*** INPUT FOR THIS TASK Section Begins ***

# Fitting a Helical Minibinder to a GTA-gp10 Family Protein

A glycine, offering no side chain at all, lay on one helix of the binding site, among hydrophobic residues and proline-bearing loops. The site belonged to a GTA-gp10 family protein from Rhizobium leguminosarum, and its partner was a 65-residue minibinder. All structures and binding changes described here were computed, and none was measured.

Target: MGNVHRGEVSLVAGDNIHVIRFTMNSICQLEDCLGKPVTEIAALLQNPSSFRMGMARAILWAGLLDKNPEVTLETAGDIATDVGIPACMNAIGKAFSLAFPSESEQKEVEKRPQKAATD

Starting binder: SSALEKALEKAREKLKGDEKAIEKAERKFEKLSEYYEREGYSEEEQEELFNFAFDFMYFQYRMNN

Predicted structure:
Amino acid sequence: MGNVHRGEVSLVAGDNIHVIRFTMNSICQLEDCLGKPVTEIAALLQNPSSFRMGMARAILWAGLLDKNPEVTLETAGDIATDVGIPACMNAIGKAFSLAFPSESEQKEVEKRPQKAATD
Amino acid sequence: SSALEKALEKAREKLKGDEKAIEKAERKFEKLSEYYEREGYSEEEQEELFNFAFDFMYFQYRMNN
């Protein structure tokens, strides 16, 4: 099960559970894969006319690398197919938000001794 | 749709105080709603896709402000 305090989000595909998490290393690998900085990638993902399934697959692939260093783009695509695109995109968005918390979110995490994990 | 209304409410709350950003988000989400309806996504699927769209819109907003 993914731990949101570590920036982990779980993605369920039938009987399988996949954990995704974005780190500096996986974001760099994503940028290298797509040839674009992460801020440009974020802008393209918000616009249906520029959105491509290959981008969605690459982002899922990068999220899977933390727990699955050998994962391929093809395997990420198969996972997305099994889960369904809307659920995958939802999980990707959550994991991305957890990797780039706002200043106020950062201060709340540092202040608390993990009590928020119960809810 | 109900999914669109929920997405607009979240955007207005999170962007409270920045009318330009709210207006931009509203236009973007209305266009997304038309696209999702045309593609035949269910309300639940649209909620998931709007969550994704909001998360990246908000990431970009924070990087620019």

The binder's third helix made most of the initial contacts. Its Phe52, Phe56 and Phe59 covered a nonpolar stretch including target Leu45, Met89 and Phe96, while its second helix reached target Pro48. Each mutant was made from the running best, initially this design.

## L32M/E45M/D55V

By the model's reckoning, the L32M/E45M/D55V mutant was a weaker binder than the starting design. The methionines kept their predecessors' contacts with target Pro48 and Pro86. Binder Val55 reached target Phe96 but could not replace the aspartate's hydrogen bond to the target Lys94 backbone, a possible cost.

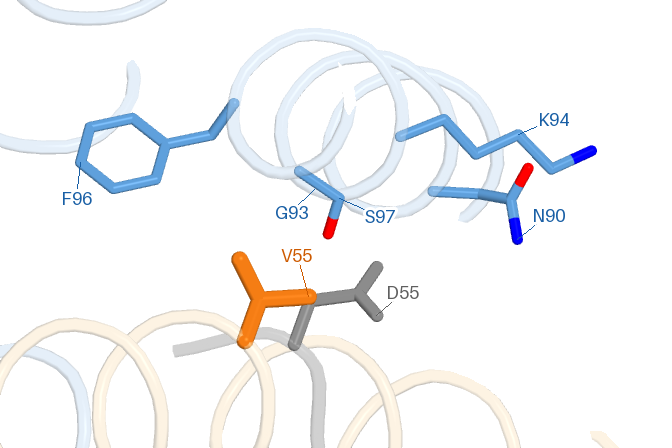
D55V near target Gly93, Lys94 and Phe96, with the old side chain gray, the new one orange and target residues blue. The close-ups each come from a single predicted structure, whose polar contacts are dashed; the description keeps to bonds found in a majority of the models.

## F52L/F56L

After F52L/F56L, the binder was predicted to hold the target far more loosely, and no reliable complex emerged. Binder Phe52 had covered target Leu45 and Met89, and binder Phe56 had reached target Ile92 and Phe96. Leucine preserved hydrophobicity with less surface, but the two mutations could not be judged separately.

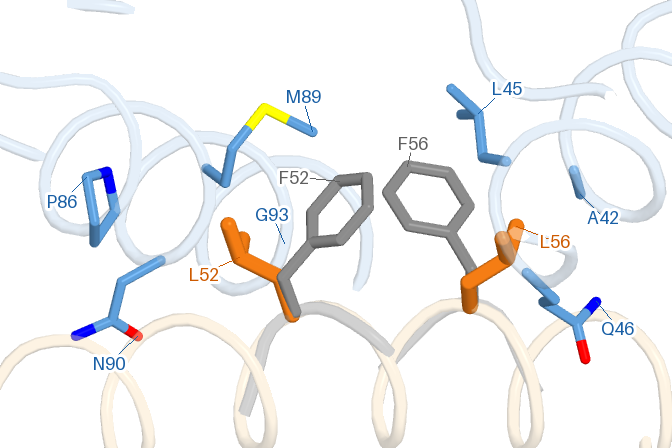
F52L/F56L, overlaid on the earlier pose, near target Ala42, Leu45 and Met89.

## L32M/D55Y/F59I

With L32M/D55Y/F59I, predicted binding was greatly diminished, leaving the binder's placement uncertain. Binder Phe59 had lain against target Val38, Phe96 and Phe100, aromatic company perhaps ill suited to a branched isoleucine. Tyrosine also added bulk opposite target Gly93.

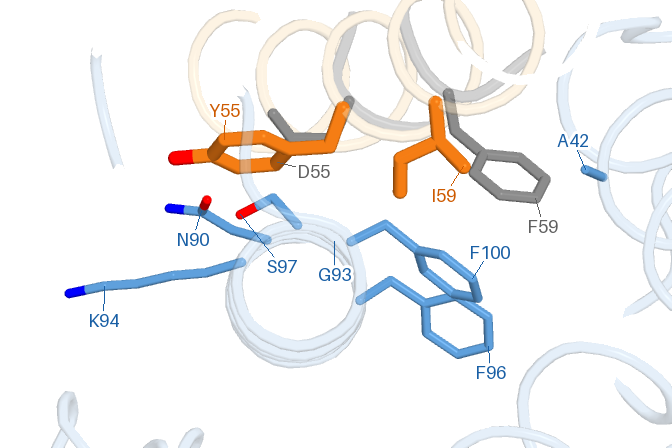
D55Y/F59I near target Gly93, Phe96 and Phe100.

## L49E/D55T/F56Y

*** INPUT FOR THIS TASK Section Ends ***

The entries above are to be printed again word for word, with every picture removed.

# Fitting a Helical Minibinder to a GTA-gp10 Family Protein

A glycine, offering no side chain at all, lay on one helix of the binding site, among hydrophobic residues and proline-bearing loops. The site belonged to a GTA-gp10 family protein from Rhizobium leguminosarum, and its partner was a 65-residue minibinder. All structures and binding changes described here were computed, and none was measured.

Target: MGNVHRGEVSLVAGDNIHVIRFTMNSICQLEDCLGKPVTEIAALLQNPSSFRMGMARAILWAGLLDKNPEVTLETAGDIATDVGIPACMNAIGKAFSLAFPSESEQKEVEKRPQKAATD

Starting binder: SSALEKALEKAREKLKGDEKAIEKAERKFEKLSEYYEREGYSEEEQEELFNFAFDFMYFQYRMNN

Predicted structure:
Amino acid sequence: MGNVHRGEVSLVAGDNIHVIRFTMNSICQLEDCLGKPVTEIAALLQNPSSFRMGMARAILWAGLLDKNPEVTLETAGDIATDVGIPACMNAIGKAFSLAFPSESEQKEVEKRPQKAATD
Amino acid sequence: SSALEKALEKAREKLKGDEKAIEKAERKFEKLSEYYEREGYSEEEQEELFNFAFDFMYFQYRMNN
């Protein structure tokens, strides 16, 4: 099960559970894969006319690398197919938000001794 | 749709105080709603896709402000 305090989000595909998490290393690998900085990638993902399934697959692939260093783009695509695109995109968005918390979110995490994990 | 209304409410709350950003988000989400309806996504699927769209819109907003 993914731990949101570590920036982990779980993605369920039938009987399988996949954990995704974005780190500096996986974001760099994503940028290298797509040839674009992460801020440009974020802008393209918000616009249906520029959105491509290959981008969605690459982002899922990068999220899977933390727990699955050998994962391929093809395997990420198969996972997305099994889960369904809307659920995958939802999980990707959550994991991305957890990797780039706002200043106020950062201060709340540092202040608390993990009590928020119960809810 | 109900999914669109929920997405607009979240955007207005999170962007409270920045009318330009709210207006931009509203236009973007209305266009997304038309696209999702045309593609035949269910309300639940649209909620998931709007969550994704909001998360990246908000990431970009924070990087620019």

The binder's third helix made most of the initial contacts. Its Phe52, Phe56 and Phe59 covered a nonpolar stretch including target Leu45, Met89 and Phe96, while its second helix reached target Pro48. Each mutant was made from the running best, initially this design.

## L32M/E45M/D55V

By the model's reckoning, the L32M/E45M/D55V mutant was a weaker binder than the starting design. The methionines kept their predecessors' contacts with target Pro48 and Pro86. Binder Val55 reached target Phe96 but could not replace the aspartate's hydrogen bond to the target Lys94 backbone, a possible cost.

D55V near target Gly93, Lys94 and Phe96, with the old side chain gray, the new one orange and target residues blue. The close-ups each come from a single predicted structure, whose polar contacts are dashed; the description keeps to bonds found in a majority of the models.

## F52L/F56L

After F52L/F56L, the binder was predicted to hold the target far more loosely, and no reliable complex emerged. Binder Phe52 had covered target Leu45 and Met89, and binder Phe56 had reached target Ile92 and Phe96. Leucine preserved hydrophobicity with less surface, but the two mutations could not be judged separately.

F52L/F56L, overlaid on the earlier pose, near target Ala42, Leu45 and Met89.

## L32M/D55Y/F59I

With L32M/D55Y/F59I, predicted binding was greatly diminished, leaving the binder's placement uncertain. Binder Phe59 had lain against target Val38, Phe96 and Phe100, aromatic company perhaps ill suited to a branched isoleucine. Tyrosine also added bulk opposite target Gly93.

D55Y/F59I near target Gly93, Phe96 and Phe100.

## L49E/D55T/F56Y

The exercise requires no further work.